3. ¿Cómo hablar con la familia política si su presencia está causando un problema? “Fundamental que su pareja le apoye, al fin y al cabo son sus padres. Intentar no acumular demasiados conflictos, hablarlos cada vez que surja algo”.
José Acosta
Psicólogo
“La convivencia con la familia política, en principio, de penderá de las circunstancias. Negarse a algo, sin hablarlo previamente, poniendo sobre la mesa los pros y contras, no es sano en una pareja. Yo recomendaría que:
1) La pareja hablara claramente de qué les supone esa convivencia.
2) Aclararan bajo qué condiciones.
3) Tuvieran claro el tiempo; no es lo mismo convivir semanas, que años.
La forma de relación con la suegra, como con cualquier pariente, debe ser clara, honesta y respetuosa. Si los conflictos son inevitables, el interlocutor principal debe ser el hijo, no el yerno o nuera. Esto lleva mucha comunicación previa en la pareja.
Si se presentan problemas es importante evitar buscar culpables. Muchas discusiones no acaban, porque estamos más centrados en buscar quién tiene la culpa, que cual es la solución. Mantener una actitud constructiva implica centrarse en cómo mejorar las cosas”.
Esteban Cañamares
Psicólogo clínico y sexólogo
www.epecpsicologos.com
“Salvo en casos extremadamente justificados (agresividad manifiesta, abuelos paidofílicos, etc.), sería un error no mantener relaciones con la familia política. Lo anterior es especialmente importante si existen niños. Los niños pueden beneficiarse del cariño de sus abuelos, de ampliar sus afectos con tíos y primos. Respetando algunas normas, como que cada uno manda en su casa y usa sus reglas, que la pareja forma una unidad cercana pero independiente a las respectivas familias de origen, o que no debemos confundir a un suegro con un padre o a un cuñado con un hermano etc. la familia política puede ser fuente de relaciones satisfactorias y de ayuda, dando tiempo al tiempo. La relación que suele ser conflictiva es la de nuera-suegra, y no la de yerno-suegra. La forma de llevar la relación es la de ser asertivos, es decir, respetar sus ideas y su forma de ser sin atacarla, y a la vez no permitir que ataque nuestras ideas y formas de ser.
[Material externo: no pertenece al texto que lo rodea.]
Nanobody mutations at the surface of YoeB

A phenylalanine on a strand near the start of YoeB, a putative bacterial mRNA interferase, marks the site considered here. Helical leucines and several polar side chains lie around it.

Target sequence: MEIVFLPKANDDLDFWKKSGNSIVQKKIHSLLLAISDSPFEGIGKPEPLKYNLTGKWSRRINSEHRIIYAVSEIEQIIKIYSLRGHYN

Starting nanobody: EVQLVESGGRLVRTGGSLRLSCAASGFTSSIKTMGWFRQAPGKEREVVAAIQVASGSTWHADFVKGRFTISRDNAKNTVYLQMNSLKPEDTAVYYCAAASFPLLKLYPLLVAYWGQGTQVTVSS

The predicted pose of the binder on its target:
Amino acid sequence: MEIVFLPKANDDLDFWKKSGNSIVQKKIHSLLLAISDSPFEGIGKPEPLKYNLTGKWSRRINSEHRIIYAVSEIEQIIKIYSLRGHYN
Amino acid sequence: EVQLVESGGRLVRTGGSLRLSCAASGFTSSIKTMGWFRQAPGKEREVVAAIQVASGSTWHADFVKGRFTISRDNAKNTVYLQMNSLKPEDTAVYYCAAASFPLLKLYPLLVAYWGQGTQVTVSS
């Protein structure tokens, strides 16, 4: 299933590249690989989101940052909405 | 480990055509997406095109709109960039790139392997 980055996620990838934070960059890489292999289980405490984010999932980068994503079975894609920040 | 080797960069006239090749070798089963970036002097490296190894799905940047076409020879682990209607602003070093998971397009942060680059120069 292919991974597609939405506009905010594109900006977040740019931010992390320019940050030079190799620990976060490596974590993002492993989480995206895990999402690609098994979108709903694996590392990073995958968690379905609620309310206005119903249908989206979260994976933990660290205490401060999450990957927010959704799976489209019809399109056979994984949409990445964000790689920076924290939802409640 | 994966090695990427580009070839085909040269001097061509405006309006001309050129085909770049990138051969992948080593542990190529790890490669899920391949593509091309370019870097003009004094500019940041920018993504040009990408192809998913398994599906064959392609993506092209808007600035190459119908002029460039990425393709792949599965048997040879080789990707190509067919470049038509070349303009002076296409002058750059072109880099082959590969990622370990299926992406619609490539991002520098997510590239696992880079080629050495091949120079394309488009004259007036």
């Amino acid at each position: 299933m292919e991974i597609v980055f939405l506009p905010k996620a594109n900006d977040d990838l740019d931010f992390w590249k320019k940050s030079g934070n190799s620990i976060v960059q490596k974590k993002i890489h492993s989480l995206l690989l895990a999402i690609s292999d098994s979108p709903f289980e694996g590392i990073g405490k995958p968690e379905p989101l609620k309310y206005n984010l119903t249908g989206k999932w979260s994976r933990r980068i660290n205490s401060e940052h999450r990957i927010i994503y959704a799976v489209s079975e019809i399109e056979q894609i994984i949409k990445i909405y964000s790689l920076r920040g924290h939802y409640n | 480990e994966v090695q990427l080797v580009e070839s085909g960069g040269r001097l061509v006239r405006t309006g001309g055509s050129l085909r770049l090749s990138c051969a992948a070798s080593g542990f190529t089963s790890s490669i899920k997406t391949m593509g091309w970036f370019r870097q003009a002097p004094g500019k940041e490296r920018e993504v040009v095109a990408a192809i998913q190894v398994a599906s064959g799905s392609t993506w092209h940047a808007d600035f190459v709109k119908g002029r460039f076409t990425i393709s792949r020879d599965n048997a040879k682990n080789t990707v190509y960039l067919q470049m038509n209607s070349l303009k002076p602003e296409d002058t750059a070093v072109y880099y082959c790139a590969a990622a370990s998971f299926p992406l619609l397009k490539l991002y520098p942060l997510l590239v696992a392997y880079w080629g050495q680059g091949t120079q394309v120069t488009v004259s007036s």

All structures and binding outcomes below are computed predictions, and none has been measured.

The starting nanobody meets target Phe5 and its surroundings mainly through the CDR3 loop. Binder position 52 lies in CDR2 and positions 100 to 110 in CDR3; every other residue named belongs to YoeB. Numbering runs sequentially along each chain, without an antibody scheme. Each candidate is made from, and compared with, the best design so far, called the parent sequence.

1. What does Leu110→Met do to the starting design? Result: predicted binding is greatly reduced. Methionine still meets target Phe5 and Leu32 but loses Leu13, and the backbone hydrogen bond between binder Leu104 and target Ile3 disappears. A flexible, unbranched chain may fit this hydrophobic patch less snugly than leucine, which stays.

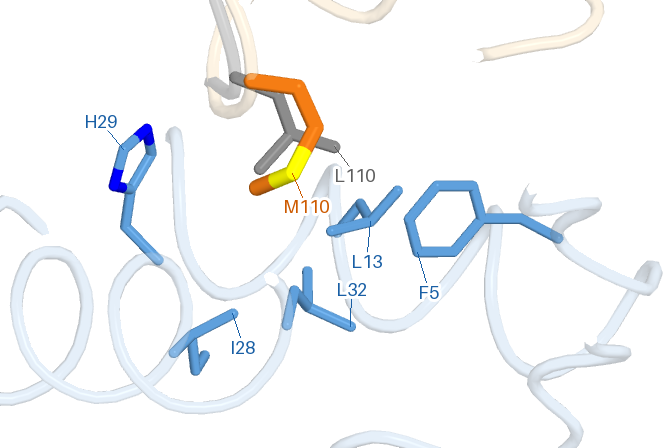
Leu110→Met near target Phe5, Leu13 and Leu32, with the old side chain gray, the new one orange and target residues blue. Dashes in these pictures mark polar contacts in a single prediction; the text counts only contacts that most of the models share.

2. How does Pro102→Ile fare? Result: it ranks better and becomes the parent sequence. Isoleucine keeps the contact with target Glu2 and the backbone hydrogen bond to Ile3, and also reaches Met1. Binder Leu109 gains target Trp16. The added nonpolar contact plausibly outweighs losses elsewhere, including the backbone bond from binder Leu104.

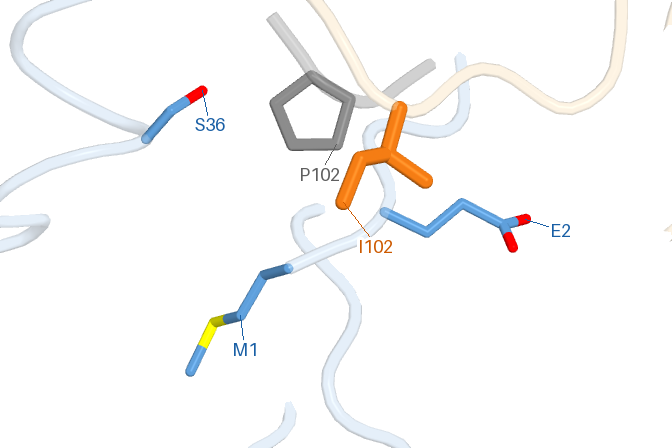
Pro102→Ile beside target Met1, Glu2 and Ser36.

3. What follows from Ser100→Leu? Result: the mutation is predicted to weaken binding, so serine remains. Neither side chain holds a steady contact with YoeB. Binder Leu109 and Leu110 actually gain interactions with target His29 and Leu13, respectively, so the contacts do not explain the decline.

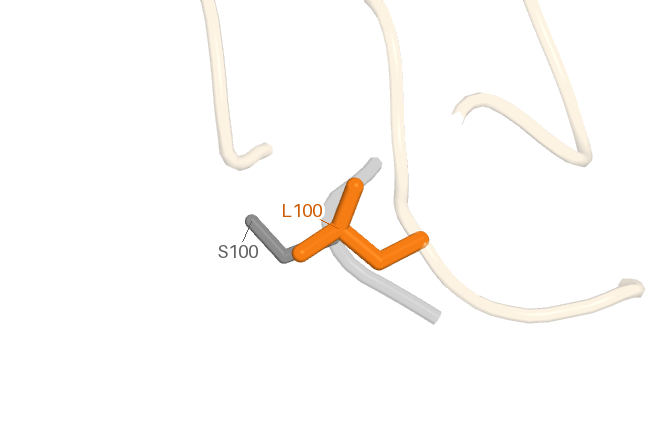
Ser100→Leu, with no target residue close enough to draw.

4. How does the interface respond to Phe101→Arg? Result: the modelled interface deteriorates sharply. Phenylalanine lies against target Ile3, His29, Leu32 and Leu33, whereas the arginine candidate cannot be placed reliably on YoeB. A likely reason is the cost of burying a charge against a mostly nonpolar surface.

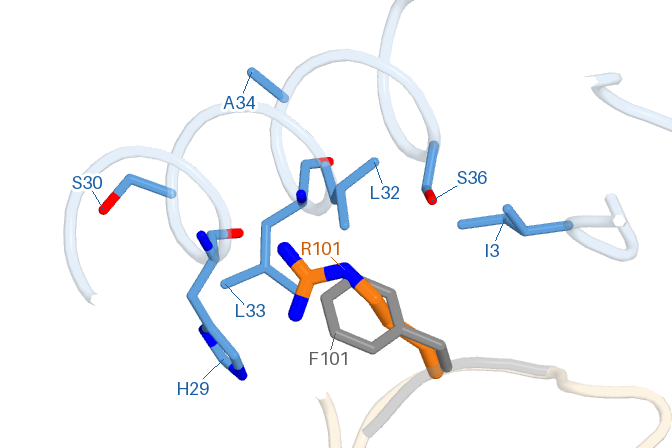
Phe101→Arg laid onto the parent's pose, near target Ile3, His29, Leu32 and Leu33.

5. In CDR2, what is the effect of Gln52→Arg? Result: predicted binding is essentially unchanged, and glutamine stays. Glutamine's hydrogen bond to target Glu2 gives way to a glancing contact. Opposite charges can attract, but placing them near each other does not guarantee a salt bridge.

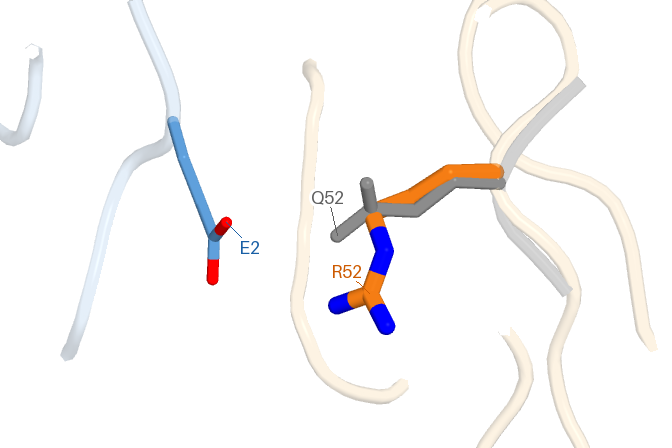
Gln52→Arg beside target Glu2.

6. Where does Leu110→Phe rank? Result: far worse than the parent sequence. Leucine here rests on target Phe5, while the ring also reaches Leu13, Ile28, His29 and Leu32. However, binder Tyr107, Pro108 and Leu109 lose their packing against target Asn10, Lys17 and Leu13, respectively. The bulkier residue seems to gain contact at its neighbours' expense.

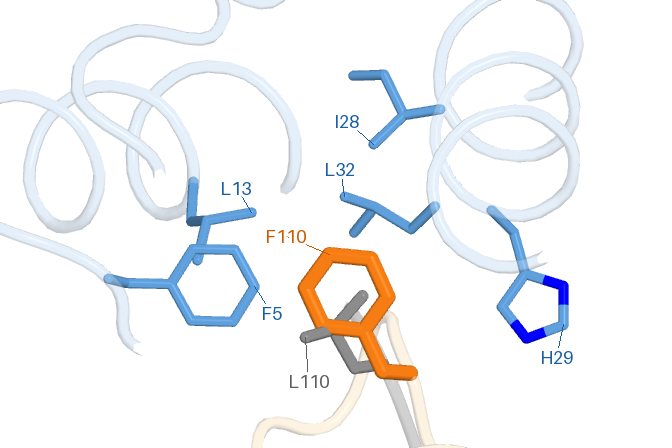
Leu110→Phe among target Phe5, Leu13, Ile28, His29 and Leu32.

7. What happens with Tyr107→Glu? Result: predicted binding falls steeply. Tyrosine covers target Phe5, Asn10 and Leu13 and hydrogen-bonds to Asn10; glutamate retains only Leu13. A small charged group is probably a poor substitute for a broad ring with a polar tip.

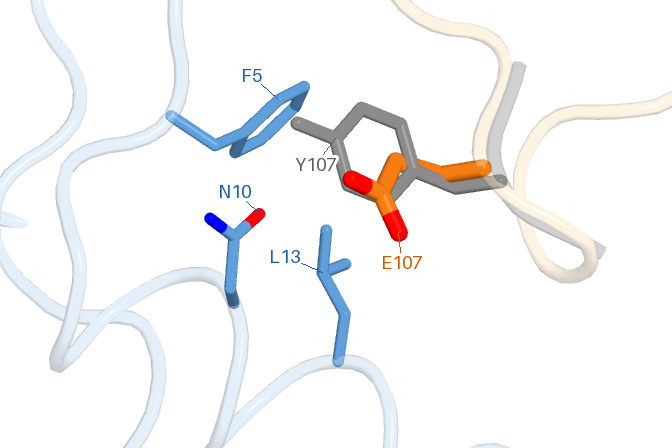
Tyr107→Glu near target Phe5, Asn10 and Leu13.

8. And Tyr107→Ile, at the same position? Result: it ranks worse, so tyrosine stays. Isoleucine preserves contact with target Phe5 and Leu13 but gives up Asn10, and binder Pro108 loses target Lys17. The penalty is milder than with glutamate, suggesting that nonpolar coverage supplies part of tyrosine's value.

Sin pretender tener con ella una relación de afecto y confianza desde el primer día, pero sin descartarlo según pasa el tiempo.
Es mejor que sea el hijo o hija quien hable con su familia, que les demuestre tanto afecto como firmeza en dirigir su vida como estime conveniente. Eso sí, sin permitir que dirijan nuestros asuntos”.